The M-PACT Clinic scholars program will comprise of six cohorts of 10 students each over the life of the cooperative agreement. ABSN students can apply in January 2023 for scholarships, which cover two master-level clinical electives and include excursion and immersion clinical experiences. We will add MSN students in 2024. In addition to providing care and health promotion activities, the M-PACT Clinic will serve as a recruitment tool by showcasing the role of the RN in rural settings.

Immersions are important because students are able to witness first-hand what it is like to live in rural communities with limited resources. “It really highlights some challenges of living in these situations, but also the resilience and the opportunities that people have as well,” Biederman said. “A lot of people have developed really strong relationships and partnerships and have a lot of great things going on. It allows students to see that resilience factor.”

Partnering with existing trusted community groups will be a critical part of the success of the M-PACT Clinic. “Mobile clinics can offer options to populations such as immigrants, who may mistrust the health system or may be worried about their immigration status or incurring charges they cannot pay,” said Lariza Garzon, director of Hispanic Federation’s North Carolina and Mid-South operations and former director of Episcopal Farmworker Ministry.

Latinx immigrants in rural areas are often uninsured or underinsured and rely on community organizations to obtain information about preventive health, chronic diseases, family planning and diseases, said Garzon. Episcopal Farmworker Ministry partners with DUSON to bring services to migrant workers in Dunn, NC. M-PACT will offer a safer option to many who might not receive health care otherwise. “A mobile clinic is the ideal setting to get the community the services that they need while also meeting them in the places where they feel comfortable and supported,” she said.

"having opportunities like the m-pact clinic will provide a path for those interested in rural health, health equity, social determinants of health and population health."

Lisa Harrison

Health Director
Granville Vance Public Health

In addition to the M-PACT clinic, the cooperative agreement will fund faculty and staff development using interactive theater in which scenarios are created that highlight social issues that are more common to rural communities and underserved populations. The participants interact with the actors in character to probe and discuss the ways in which SDOH can make a situation more complex.

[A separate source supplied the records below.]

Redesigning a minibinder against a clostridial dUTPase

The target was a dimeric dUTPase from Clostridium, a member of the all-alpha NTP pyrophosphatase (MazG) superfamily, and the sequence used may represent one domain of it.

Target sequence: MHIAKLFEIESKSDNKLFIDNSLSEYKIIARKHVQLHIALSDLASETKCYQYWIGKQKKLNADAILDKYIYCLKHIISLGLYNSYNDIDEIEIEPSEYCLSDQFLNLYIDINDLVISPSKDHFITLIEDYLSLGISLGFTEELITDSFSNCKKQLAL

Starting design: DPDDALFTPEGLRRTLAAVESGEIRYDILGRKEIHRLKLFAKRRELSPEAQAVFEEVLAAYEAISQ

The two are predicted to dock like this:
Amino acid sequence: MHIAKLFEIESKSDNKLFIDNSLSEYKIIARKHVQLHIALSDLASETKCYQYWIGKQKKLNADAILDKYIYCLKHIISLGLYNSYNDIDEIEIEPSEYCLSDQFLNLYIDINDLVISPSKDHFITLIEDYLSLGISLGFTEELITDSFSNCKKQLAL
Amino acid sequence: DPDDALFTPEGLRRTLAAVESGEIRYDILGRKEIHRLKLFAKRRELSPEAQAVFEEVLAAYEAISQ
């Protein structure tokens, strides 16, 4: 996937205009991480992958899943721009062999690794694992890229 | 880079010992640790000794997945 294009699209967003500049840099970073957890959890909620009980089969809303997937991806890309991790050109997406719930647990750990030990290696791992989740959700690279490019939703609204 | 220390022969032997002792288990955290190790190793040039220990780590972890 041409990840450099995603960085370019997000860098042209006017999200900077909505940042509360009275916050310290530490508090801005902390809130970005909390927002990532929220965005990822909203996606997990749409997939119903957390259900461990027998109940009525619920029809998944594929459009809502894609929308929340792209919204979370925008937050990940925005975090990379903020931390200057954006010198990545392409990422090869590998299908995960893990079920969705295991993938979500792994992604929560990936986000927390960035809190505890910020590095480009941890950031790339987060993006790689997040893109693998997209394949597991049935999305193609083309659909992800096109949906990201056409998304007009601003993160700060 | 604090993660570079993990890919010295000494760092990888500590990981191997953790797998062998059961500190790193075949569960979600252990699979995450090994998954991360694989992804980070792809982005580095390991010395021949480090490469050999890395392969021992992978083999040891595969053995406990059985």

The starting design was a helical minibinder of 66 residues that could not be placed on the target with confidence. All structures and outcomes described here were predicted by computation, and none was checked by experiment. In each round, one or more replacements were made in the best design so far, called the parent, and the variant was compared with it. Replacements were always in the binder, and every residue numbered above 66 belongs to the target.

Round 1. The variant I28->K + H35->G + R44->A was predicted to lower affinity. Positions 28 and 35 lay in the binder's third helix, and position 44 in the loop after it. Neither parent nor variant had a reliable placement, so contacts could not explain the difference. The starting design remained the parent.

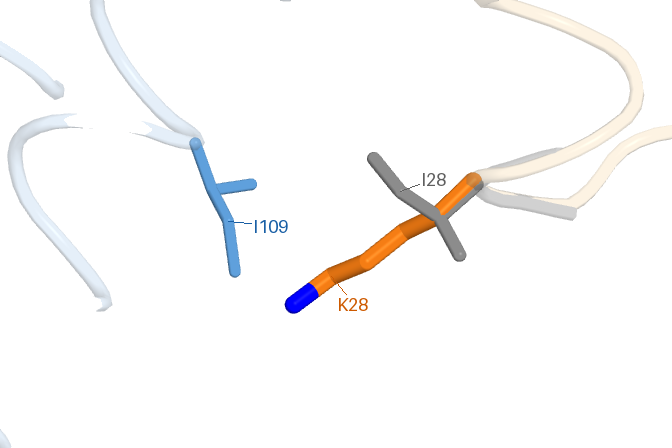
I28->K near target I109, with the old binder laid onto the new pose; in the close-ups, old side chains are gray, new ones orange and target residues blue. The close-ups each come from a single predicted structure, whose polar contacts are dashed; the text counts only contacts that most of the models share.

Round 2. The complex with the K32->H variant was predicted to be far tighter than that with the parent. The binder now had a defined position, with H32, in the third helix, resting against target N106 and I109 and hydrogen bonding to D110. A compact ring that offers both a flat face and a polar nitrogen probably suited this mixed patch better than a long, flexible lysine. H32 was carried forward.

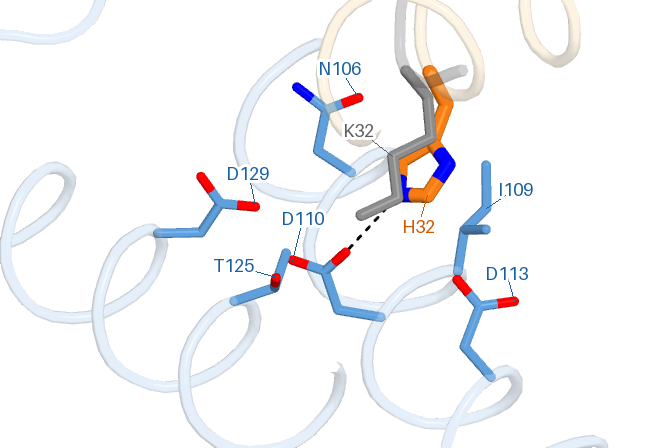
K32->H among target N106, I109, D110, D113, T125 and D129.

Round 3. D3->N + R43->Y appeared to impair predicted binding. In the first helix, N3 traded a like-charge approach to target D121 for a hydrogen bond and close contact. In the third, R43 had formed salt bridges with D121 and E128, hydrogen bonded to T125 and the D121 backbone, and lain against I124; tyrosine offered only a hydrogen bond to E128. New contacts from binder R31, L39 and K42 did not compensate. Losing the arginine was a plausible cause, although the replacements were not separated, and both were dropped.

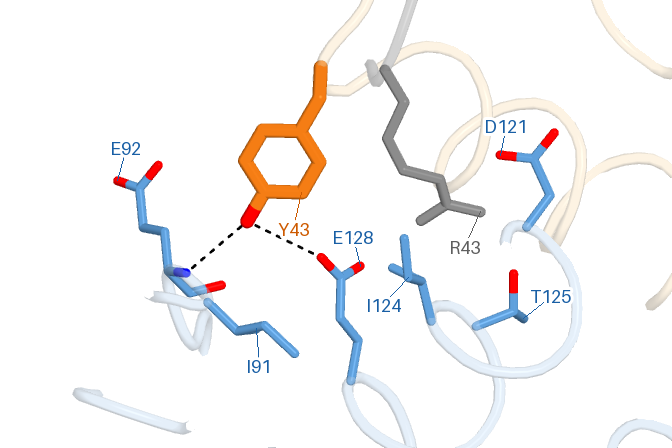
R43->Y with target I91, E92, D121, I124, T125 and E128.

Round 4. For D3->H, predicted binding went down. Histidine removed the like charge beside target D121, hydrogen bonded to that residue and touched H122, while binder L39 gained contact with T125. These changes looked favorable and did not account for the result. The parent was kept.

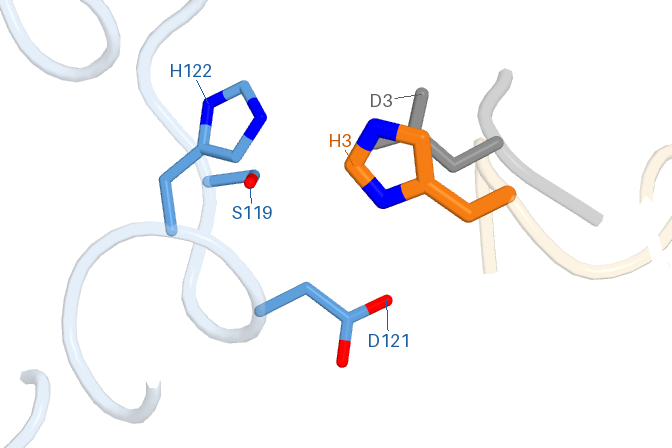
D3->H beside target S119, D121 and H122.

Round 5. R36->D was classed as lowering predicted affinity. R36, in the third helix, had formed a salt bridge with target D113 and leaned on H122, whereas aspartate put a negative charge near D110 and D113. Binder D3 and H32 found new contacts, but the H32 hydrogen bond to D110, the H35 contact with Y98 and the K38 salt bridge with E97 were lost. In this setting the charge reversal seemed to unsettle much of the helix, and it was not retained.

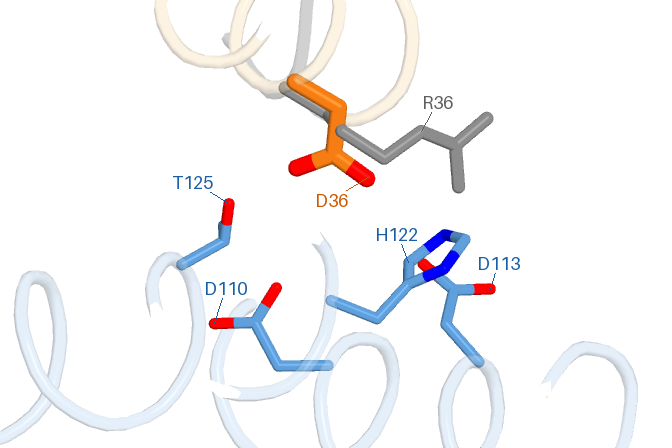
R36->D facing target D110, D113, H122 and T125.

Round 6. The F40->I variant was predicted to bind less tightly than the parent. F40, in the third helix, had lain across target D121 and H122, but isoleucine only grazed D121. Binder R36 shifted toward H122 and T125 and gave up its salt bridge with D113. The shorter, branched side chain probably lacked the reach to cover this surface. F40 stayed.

Training nurses to better understand SDOH is intended to result in future nursing care that is more responsive and knowledgeable about underserved and marginalized populations, and DUSON’s community partners realize the impact this can have. “It is critical for public health to continue to nurture a future public health nursing workforce,” said Lisa Harrison, health director of Granville Vance Public Health, a DUSON partner. “Having opportunities like the M-PACT Clinic will provide a path for those interested in rural health, health equity, social determinants of health and population health to be excited about connections in these local communities.”

Biederman said the award was the result of much collaboration and partnership within DUSON and beyond. Devon Noonan, PhD, MPH, FNP-BC, associate professor and Dorothy L. Powell Term Chair of Nursing was essential to the Granville-Vance portion of the proposal, and Irene Felsman, DNP, MPH, RN, BSN, assistant professor was key in Pamlico County and the migrant farm worker site. Other key faculty members include Iris Padilla, PhD, MSN, APRN, FNP-BC, FAANP; Jacquelyn McMillian-Bohler, PhD, MSN, BSN, CNM, CNE; and Brigit Carter, PhD, MSN, RN, CCRN, FAAN.“ Our D-CHIPP affiliated faculty and staff were instrumental – they are incredibly knowledgeable about SDOH and already had established relationships that made the brainstorming and conceptualization easier,” Biederman said.